COMMUNICATIONS & Policy
- “Overall, we found the AI-generated lesson plans to be decidedly boring, traditional, and uninspiring. If civics teachers used these AI-generated lesson plans as is, students would miss out on active, engaged learning opportunities to build their understanding of democracy and what it means to be a citizen….Our study emphasizes the need for teachers to be critical users, rather than quick adopters, of AI-generated lessons. AI is not an all-in-one solution designed to address the needs of teachers and students.” In an article co-published by Ars Technica and The Conversation, Torrey Trust and Robert Maloy deliver a critical assessment of the use of AI utilities in educational settings, particularly in developing lessons plans for students.
- “For the time being, embracing the uncertainty inherent in diagnosis with humility, practicing careful clinical observation, continually calibrating and refining our knowledge of diseases, and mastering the art of history taking will hopefully let us keep our edge (for a little while longer). While I don’t know that I would like to step in the ring again with a newer and more powerful LLM, I remain hopeful that these tools will augment, not replace us.” In a perspective article for NEJM AI, Daniel Restrepo offers a perspective on the relative merits of human vs AI-based diagnosis after going head-to-head with GPT-4 in a Grand Rounds session at Harvard.
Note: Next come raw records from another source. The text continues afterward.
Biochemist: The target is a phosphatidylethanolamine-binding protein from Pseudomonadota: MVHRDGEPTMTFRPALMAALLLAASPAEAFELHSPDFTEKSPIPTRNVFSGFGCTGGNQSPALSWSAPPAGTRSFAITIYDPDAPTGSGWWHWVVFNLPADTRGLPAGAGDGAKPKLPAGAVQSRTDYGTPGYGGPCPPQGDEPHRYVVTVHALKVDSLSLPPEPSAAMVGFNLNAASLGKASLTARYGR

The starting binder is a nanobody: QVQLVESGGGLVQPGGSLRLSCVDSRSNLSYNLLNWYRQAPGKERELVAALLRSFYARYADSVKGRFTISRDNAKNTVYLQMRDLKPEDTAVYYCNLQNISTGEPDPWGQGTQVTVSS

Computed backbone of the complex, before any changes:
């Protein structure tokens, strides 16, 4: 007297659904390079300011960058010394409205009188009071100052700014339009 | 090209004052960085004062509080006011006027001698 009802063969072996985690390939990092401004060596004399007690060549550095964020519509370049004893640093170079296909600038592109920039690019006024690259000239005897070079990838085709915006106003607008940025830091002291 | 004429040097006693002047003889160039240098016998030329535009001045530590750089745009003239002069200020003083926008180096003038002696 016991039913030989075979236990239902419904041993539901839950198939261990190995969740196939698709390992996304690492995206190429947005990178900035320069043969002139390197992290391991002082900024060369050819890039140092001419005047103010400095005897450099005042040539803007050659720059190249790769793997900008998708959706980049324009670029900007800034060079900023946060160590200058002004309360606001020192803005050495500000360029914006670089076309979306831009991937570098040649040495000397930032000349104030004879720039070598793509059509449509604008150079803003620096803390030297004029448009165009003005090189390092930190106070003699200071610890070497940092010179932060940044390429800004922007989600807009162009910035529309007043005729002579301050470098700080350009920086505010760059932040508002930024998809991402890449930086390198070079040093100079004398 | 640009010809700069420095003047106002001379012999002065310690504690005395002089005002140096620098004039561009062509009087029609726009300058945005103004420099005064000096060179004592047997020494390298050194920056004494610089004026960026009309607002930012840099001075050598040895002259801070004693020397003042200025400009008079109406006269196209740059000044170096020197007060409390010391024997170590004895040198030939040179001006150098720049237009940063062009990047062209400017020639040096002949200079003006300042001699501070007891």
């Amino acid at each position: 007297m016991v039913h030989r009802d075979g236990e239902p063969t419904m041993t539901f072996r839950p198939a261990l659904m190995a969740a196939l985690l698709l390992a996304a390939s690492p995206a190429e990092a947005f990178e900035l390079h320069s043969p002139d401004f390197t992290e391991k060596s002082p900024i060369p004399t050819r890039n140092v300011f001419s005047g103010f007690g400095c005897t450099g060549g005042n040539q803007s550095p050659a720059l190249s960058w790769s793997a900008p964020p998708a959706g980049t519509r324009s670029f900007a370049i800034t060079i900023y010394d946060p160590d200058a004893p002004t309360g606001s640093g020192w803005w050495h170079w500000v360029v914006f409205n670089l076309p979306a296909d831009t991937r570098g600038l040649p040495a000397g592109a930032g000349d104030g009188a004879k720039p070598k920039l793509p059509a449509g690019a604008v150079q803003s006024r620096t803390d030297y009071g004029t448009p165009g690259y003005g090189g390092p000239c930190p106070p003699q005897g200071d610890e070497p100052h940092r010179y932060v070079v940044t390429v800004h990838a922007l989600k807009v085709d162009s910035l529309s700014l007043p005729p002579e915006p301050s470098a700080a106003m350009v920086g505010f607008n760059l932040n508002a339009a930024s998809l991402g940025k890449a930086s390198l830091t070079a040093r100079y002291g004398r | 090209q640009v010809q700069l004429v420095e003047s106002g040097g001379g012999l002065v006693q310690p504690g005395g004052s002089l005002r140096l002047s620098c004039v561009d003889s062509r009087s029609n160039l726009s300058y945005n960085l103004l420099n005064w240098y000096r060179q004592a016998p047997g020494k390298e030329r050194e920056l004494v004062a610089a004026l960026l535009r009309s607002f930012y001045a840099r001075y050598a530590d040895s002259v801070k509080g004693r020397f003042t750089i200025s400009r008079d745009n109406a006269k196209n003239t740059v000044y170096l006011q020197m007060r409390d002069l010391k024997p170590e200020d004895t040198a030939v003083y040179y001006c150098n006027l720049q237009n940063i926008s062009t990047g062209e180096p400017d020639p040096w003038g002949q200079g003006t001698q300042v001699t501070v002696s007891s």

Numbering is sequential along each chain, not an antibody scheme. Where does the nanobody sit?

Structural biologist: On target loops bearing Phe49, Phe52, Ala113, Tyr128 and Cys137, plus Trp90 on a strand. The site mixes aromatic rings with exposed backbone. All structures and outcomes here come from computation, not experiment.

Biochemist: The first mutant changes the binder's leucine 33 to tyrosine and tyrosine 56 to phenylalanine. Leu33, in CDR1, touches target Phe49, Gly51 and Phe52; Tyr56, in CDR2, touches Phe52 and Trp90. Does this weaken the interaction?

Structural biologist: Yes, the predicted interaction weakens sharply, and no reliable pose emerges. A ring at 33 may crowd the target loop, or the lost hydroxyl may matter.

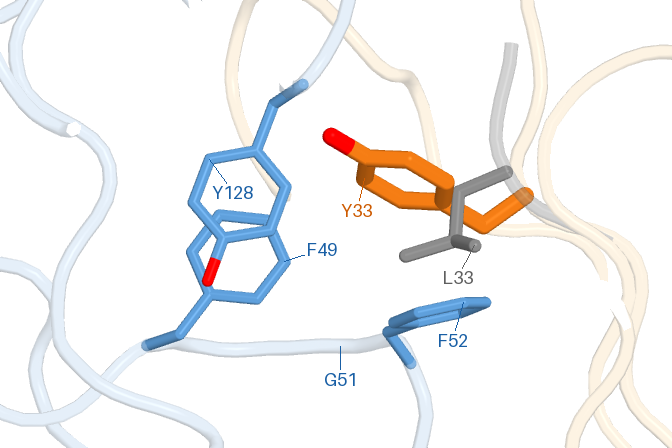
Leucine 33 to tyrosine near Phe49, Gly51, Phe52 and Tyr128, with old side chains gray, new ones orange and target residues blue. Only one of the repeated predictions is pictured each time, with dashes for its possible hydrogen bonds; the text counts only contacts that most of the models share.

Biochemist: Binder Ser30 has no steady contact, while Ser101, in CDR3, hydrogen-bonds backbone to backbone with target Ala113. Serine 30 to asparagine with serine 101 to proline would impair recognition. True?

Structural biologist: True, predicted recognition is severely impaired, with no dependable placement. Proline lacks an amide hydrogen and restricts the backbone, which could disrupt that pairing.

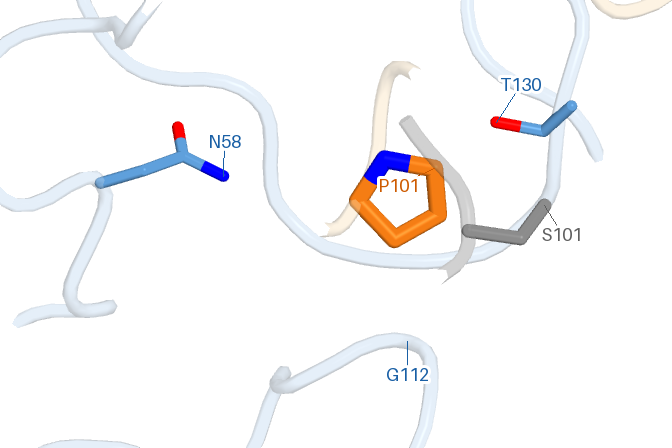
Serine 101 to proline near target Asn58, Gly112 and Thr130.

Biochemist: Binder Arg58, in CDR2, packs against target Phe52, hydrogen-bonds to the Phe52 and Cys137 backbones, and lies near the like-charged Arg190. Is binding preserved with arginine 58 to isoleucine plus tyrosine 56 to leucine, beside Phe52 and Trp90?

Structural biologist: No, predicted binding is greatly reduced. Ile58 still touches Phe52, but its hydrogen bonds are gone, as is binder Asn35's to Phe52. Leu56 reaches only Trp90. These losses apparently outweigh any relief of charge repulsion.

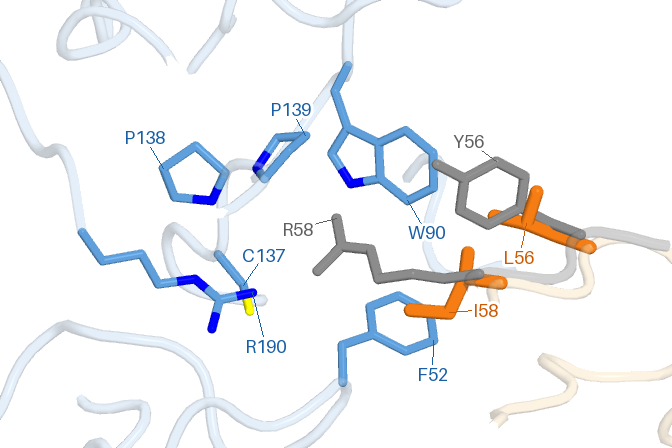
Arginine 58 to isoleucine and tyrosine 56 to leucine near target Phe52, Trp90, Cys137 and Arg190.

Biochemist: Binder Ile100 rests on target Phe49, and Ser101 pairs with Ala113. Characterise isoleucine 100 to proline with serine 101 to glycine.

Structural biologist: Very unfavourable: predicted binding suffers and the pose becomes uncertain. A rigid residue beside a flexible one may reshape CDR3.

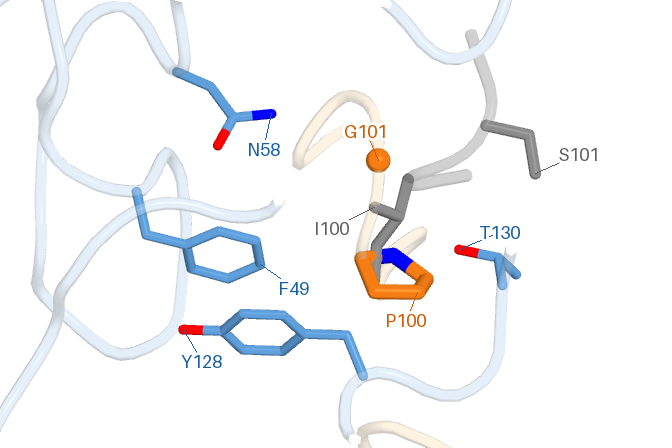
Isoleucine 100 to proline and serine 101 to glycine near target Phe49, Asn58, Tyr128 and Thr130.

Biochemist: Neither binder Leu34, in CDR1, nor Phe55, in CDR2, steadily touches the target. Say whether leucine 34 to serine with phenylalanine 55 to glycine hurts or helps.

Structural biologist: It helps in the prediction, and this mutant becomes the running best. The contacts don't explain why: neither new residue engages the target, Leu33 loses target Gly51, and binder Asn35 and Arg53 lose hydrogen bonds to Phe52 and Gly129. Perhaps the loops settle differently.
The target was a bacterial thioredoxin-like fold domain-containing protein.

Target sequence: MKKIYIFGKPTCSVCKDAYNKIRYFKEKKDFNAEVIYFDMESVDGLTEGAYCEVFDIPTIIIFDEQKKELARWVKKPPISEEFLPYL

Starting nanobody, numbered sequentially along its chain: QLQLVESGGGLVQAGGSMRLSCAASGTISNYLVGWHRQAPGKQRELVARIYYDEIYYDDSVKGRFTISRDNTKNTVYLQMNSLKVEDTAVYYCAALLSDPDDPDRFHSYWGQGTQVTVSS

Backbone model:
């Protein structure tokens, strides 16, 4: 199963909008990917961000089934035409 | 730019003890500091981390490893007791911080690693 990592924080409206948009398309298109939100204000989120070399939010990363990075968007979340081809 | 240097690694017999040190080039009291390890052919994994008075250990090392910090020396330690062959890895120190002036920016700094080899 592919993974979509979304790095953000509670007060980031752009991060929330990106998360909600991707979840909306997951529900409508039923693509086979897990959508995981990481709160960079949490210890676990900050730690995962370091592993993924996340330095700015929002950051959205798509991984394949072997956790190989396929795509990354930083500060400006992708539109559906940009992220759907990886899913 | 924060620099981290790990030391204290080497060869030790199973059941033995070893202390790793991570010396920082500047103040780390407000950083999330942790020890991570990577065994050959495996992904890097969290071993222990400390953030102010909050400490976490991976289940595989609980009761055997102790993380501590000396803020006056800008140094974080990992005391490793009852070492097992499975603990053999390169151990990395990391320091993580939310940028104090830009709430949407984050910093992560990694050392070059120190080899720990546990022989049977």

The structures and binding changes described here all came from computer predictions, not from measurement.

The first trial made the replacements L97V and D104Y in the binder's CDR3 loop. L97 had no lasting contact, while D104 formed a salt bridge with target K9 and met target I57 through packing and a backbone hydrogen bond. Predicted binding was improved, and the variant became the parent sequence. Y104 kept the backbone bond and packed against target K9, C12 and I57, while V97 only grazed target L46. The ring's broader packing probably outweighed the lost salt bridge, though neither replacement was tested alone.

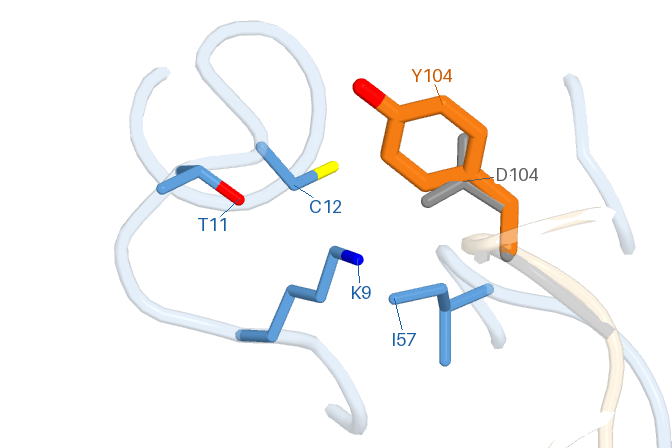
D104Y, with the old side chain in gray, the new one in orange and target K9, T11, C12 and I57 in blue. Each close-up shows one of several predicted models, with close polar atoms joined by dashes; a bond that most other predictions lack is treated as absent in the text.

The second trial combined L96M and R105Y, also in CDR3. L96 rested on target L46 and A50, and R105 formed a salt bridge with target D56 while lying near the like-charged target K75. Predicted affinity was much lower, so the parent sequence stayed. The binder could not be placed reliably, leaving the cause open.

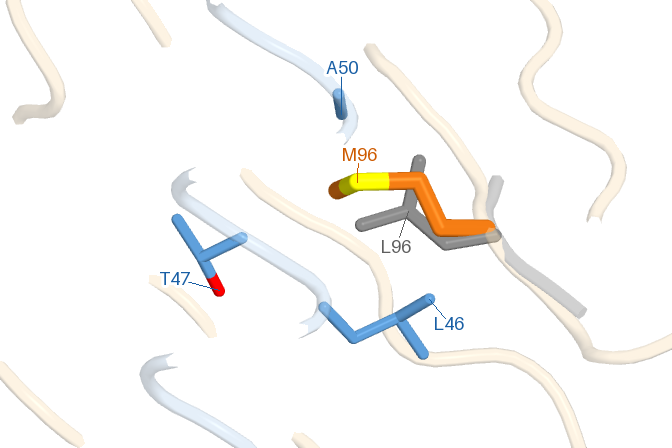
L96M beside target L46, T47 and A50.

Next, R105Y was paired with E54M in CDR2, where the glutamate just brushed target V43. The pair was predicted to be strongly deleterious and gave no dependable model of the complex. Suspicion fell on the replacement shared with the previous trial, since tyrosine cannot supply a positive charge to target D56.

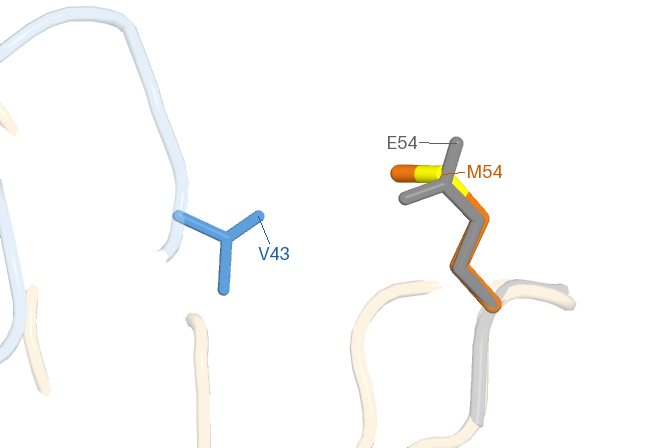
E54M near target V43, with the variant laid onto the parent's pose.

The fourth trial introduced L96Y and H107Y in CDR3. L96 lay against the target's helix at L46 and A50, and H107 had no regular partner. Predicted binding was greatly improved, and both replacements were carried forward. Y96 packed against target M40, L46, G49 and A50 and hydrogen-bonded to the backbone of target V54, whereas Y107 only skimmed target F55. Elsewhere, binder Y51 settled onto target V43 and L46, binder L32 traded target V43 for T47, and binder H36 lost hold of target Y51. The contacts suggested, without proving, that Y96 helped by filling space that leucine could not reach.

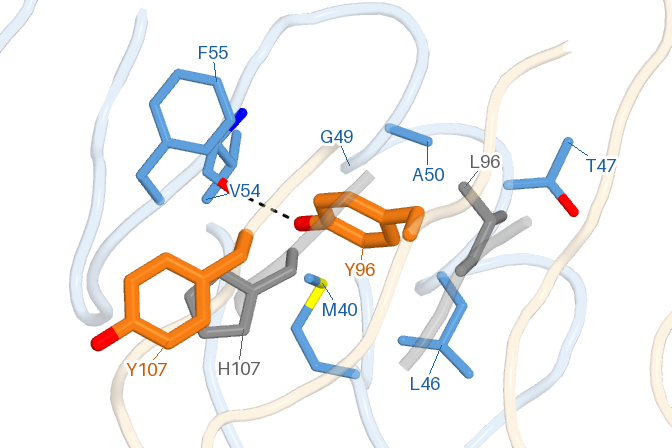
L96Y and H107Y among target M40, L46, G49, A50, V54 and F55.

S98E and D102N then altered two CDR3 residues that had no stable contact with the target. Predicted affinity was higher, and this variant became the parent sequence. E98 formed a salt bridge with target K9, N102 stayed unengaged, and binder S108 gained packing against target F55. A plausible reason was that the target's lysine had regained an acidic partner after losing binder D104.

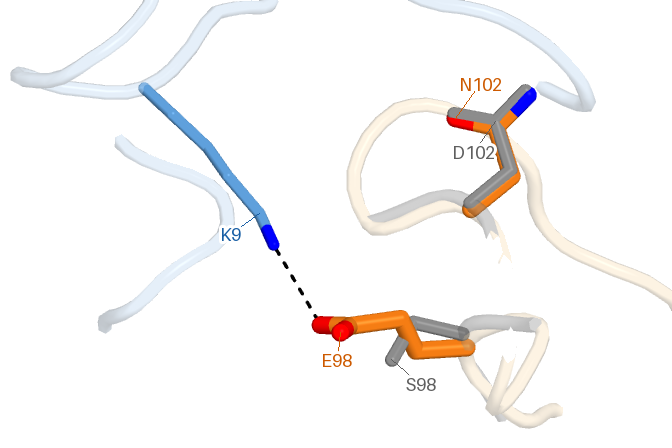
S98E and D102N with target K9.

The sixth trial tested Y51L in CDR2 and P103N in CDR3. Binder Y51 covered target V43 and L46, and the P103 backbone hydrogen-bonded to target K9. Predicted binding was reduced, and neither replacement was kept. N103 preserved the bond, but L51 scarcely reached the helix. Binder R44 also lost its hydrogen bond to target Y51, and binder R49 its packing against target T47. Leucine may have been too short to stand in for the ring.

- “…how can regulators ensure that algorithms set fair prices? Their traditional approach won’t work, as it relies on finding explicit collusion. ‘The algorithms definitely are not having drinks with each other,’ said Aaron Roth, a computer scientist at the University of Pennsylvania…Yet a widely cited 2019 paper showed that algorithms could learn to collude tacitly, even when they weren’t programmed to do so….The end result was high prices, backed up by mutual threat of a price war.” Quanta’s Ben Brubaker looks at the theoretical foundations of “collusion” by pricing algorithms that can drive price increases.